(Data entries)
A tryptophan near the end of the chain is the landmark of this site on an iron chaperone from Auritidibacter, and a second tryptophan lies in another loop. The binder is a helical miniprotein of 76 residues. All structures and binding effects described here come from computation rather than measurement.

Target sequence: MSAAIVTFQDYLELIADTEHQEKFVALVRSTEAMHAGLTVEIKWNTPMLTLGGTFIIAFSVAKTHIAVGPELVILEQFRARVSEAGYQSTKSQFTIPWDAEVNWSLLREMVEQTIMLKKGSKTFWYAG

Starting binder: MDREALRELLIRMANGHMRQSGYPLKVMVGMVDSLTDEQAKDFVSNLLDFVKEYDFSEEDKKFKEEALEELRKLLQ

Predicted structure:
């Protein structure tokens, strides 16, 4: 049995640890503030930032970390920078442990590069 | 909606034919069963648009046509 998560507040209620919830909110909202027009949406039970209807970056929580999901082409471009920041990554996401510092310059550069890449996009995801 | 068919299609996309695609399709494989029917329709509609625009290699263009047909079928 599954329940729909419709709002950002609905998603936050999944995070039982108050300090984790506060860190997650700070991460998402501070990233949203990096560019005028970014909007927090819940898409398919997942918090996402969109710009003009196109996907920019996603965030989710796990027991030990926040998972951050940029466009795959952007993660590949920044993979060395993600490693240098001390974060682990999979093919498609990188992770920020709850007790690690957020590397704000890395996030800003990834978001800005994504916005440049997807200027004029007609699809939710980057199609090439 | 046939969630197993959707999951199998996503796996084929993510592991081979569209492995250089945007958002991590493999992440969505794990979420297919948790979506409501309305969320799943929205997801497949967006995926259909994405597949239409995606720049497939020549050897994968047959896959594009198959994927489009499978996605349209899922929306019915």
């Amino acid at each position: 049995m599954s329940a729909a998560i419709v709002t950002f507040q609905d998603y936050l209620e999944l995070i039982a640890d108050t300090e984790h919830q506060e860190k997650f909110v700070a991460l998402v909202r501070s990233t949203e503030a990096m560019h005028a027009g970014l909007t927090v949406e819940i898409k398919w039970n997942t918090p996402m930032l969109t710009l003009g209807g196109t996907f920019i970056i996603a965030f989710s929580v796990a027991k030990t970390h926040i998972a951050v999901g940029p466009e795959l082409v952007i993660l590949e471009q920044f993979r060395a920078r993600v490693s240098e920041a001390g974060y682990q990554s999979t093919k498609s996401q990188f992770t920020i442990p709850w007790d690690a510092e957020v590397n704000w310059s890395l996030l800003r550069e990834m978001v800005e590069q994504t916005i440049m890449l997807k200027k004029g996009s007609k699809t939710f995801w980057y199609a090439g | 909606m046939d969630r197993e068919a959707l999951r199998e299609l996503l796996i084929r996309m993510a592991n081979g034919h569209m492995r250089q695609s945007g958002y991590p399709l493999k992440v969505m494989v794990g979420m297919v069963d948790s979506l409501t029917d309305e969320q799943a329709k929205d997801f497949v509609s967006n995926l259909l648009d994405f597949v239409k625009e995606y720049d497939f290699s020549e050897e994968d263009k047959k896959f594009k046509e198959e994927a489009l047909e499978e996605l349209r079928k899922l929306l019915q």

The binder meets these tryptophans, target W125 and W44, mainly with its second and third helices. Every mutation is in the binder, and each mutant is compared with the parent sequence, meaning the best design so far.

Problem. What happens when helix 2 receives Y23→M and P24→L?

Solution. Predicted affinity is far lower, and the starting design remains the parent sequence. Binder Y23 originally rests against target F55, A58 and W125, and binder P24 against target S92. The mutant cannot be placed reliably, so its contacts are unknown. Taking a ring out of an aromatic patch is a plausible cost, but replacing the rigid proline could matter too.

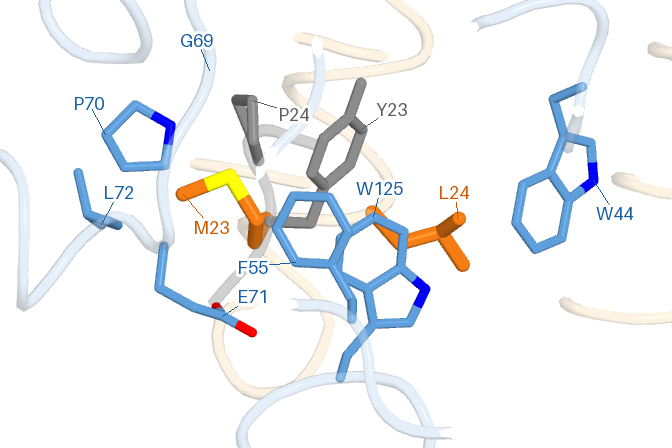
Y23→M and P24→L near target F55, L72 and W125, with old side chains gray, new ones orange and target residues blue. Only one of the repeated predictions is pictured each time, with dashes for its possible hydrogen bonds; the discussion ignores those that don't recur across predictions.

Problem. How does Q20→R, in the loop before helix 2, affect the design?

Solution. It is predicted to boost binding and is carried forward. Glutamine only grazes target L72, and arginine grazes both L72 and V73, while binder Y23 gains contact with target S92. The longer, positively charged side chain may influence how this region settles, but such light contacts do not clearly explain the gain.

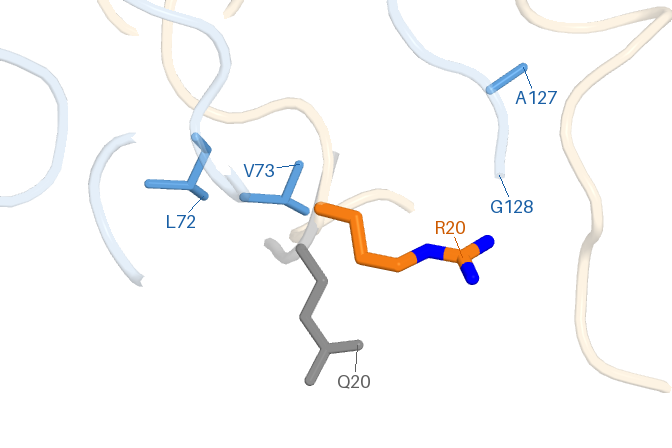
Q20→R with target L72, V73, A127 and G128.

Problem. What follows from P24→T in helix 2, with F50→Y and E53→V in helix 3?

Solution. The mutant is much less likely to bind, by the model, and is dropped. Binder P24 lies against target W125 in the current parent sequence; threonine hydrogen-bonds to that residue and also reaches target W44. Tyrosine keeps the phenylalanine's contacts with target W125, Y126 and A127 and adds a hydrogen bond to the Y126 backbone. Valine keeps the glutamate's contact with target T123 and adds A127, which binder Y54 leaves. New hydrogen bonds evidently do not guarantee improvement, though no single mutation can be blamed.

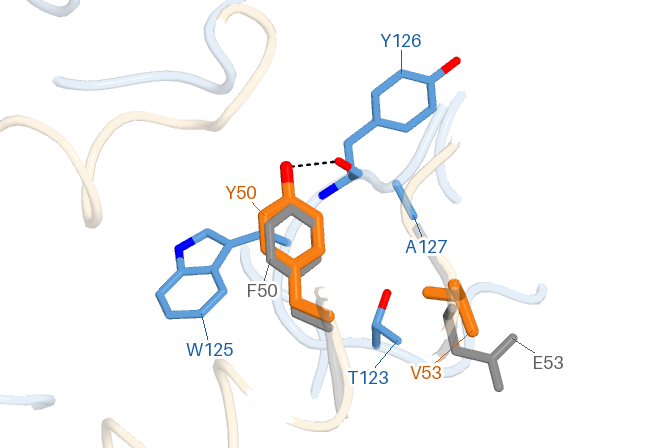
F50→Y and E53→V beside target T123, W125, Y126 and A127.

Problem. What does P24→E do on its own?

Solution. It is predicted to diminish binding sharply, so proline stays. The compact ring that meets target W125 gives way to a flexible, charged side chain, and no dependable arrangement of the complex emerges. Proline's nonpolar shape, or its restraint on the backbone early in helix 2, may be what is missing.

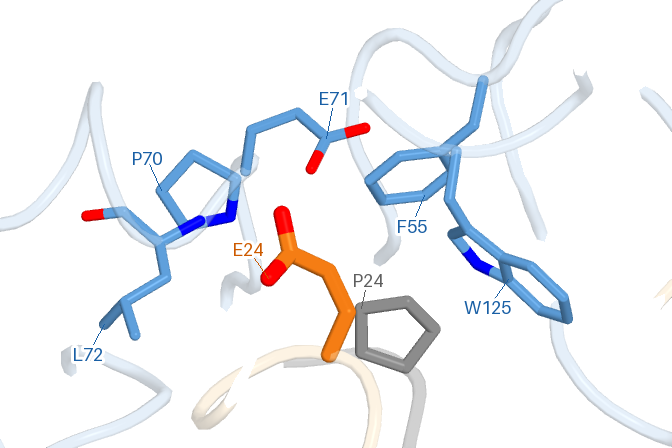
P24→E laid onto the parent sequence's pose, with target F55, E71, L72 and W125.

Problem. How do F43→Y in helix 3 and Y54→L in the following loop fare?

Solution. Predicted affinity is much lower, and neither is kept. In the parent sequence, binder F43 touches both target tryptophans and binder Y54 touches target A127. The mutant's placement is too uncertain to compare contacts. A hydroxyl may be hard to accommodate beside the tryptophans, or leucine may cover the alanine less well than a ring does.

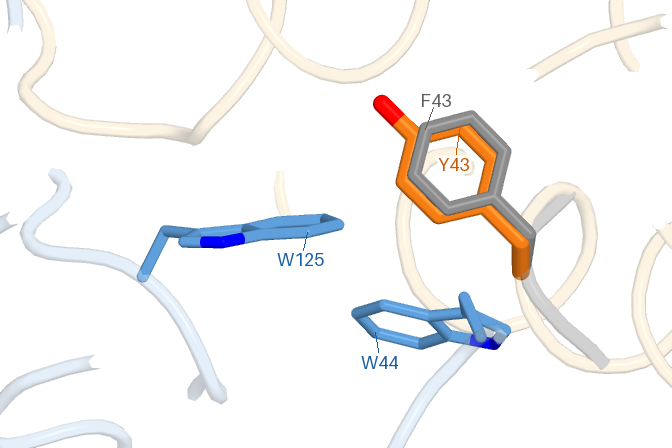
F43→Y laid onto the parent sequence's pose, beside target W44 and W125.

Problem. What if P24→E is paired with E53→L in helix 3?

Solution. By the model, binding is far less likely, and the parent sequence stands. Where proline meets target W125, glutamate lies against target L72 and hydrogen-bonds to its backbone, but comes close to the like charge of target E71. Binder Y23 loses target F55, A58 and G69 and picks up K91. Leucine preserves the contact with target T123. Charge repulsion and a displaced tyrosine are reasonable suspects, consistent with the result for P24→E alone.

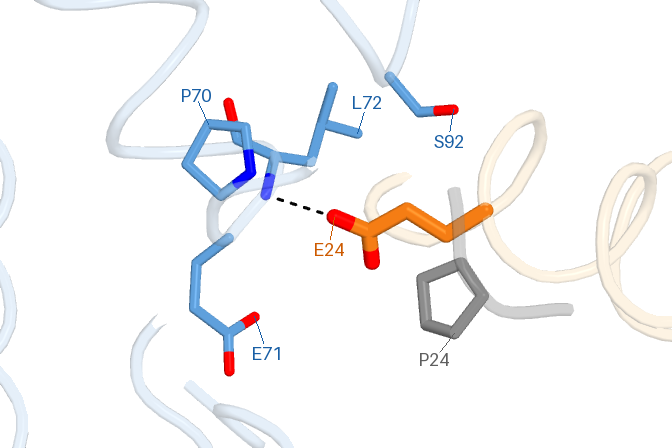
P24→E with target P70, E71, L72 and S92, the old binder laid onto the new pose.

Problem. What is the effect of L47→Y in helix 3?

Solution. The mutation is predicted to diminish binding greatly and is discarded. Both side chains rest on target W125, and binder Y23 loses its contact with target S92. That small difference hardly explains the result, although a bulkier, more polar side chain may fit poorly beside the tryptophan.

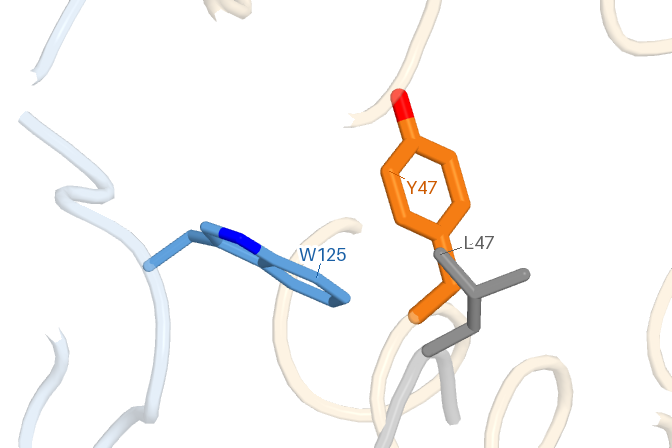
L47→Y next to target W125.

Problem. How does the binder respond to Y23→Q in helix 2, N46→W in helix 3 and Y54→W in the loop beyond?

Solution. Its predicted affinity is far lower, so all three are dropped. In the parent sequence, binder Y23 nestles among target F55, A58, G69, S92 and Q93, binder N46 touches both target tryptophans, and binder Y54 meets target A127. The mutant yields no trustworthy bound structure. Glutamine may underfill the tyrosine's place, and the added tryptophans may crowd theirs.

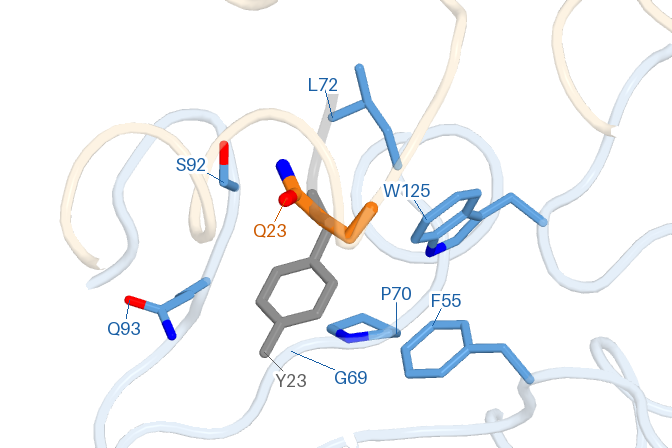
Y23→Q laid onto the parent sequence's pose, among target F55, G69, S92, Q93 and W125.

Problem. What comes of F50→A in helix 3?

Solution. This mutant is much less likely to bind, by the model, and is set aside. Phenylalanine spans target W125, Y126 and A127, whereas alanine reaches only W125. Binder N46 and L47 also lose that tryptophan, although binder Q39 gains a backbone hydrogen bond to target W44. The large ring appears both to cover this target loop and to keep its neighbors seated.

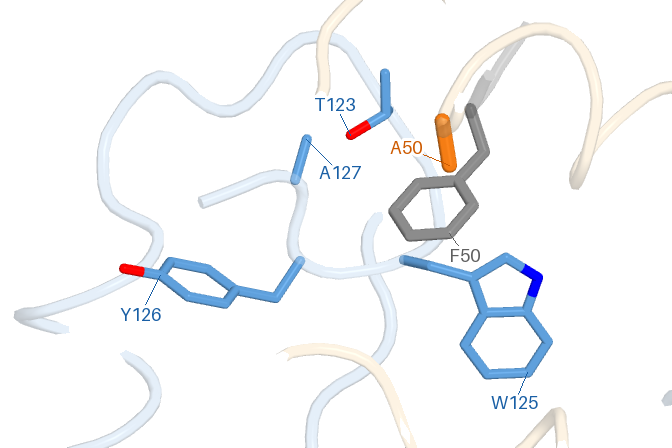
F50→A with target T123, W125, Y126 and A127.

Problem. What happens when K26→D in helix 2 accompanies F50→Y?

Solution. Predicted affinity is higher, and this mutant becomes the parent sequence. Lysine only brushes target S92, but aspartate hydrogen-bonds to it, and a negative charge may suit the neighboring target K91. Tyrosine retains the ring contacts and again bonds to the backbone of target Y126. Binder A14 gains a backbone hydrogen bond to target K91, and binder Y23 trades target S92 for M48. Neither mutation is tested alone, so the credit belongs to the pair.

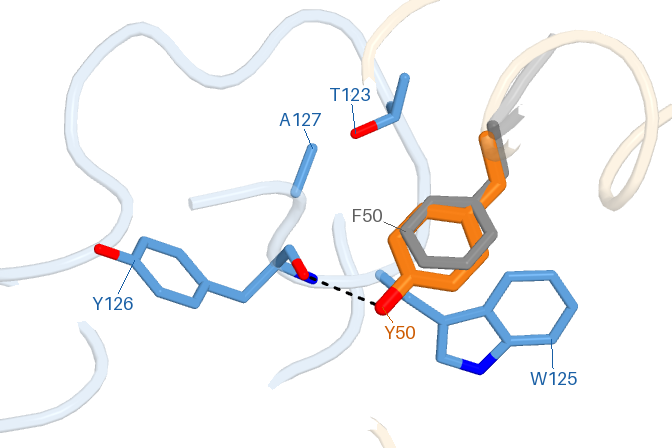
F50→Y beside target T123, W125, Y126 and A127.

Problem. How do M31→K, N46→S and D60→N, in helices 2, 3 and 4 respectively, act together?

YOUR ASSIGNMENT. From the records above, copy each line that contains the word "when".

EXERCISE SOLUTION.
Problem. What happens when helix 2 receives Y23→M and P24→L?
Problem. What happens when K26→D in helix 2 accompanies F50→Y?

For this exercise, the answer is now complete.